De aanpassing van de nationale wetgeving aan de richtlijn is technisch zeer gecompliceerd. Deze leden hebben dan ook de reactie van de Raad van State aandachtig gelezen en de antwoorden van de regering, zowel de positieve als de negatieve, hebben de instemming van de D66-fractie.

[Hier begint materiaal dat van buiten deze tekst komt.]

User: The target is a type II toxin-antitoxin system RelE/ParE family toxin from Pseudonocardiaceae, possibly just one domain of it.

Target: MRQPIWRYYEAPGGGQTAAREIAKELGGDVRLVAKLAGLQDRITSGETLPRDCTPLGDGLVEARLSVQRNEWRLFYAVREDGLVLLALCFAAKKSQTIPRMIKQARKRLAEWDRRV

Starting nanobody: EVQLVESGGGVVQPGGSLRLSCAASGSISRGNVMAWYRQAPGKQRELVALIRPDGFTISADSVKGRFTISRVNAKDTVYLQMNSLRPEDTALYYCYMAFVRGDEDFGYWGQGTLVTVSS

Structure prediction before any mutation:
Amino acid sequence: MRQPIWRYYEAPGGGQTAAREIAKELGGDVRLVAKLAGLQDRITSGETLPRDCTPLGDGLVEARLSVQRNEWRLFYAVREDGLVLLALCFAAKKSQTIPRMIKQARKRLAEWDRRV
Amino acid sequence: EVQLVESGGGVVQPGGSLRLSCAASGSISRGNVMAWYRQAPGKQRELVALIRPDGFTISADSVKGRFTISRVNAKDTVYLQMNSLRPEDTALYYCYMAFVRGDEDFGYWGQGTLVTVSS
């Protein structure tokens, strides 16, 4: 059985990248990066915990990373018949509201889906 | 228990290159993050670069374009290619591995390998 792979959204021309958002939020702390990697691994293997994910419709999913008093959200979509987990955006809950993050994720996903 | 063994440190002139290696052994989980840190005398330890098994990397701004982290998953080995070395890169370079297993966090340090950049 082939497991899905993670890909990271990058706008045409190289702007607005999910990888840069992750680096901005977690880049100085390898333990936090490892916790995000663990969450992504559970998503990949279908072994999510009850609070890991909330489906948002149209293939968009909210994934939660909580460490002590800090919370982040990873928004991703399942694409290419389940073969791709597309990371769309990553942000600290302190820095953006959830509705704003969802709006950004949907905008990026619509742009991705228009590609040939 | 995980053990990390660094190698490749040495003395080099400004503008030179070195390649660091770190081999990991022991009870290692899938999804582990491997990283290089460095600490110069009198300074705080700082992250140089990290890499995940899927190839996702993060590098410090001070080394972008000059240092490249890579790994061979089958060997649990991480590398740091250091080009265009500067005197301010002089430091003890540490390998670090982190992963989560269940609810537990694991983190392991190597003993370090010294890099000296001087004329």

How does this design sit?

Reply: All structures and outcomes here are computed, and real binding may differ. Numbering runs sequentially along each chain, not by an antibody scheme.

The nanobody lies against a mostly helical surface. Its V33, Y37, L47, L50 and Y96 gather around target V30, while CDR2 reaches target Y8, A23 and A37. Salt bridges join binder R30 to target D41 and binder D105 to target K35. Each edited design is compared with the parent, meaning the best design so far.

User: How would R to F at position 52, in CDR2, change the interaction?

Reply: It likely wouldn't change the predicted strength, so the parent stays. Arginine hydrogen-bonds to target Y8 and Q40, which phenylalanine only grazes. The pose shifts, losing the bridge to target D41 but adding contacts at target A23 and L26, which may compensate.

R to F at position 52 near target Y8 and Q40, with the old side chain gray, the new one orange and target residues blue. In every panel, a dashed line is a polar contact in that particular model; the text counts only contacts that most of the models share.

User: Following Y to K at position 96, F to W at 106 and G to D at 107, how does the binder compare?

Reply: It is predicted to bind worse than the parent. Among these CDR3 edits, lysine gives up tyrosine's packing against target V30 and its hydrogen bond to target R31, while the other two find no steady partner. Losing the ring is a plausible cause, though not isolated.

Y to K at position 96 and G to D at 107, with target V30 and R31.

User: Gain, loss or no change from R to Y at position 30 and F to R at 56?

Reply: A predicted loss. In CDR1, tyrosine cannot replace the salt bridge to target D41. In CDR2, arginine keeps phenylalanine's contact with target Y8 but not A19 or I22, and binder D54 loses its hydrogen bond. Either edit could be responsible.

De voorzitter van de commissie,

Van Heemst

De griffier voor dit verslag,

Coenen


XNoot
1

Samenstelling: Leden: Van de Camp (CDA), Biesheuvel (CDA), Swildens-Rozendaal (PvdA), Scheltema-de Nie (D66), Kalsbeek-Jasperse (PvdA), Zijlstra (PvdA), Apostolou (PvdA), Middel (PvdA), Van Heemst (PvdA), voorzitter, Dittrich (D66), ondervoorzitter, Rabbae (GL), Rouvoet (RPF), Van Oven (PvdA), O. P. G. Vos (VVD), Van Wijmen (CDA), Patijn (VVD), De Wit (SP), Ross-van Dorp (CDA), Niederer (VVD), Nicolaï (VVD), Halsema (GL), Weekers (VVD), Van der Staaij (SGP), Wijn (CDA), Brood (VVD).

Plv. leden: Balkenende (CDA), Verhagen (CDA), Wagenaar (PvdA), Van Vliet (D66), Arib (PvdA), Duijkers (PvdA), Kuijper (PvdA), Albayrak (PvdA), Barth (PvdA), Hoekema (D66), Karimi (GL), Schutte (GPV), Santi (PvdA), Van den Doel (VVD), Rietkerk (CDA), Rijpstra (VVD), Marijnissen (SP), Buijs (CDA), Van Baalen (VVD), Van Blerck-Woerdman (VVD), Oedayraj Singh Varma (GL), De Vries (VVD), Van Walsem (D66), Eurlings (CDA), Kamp (VVD).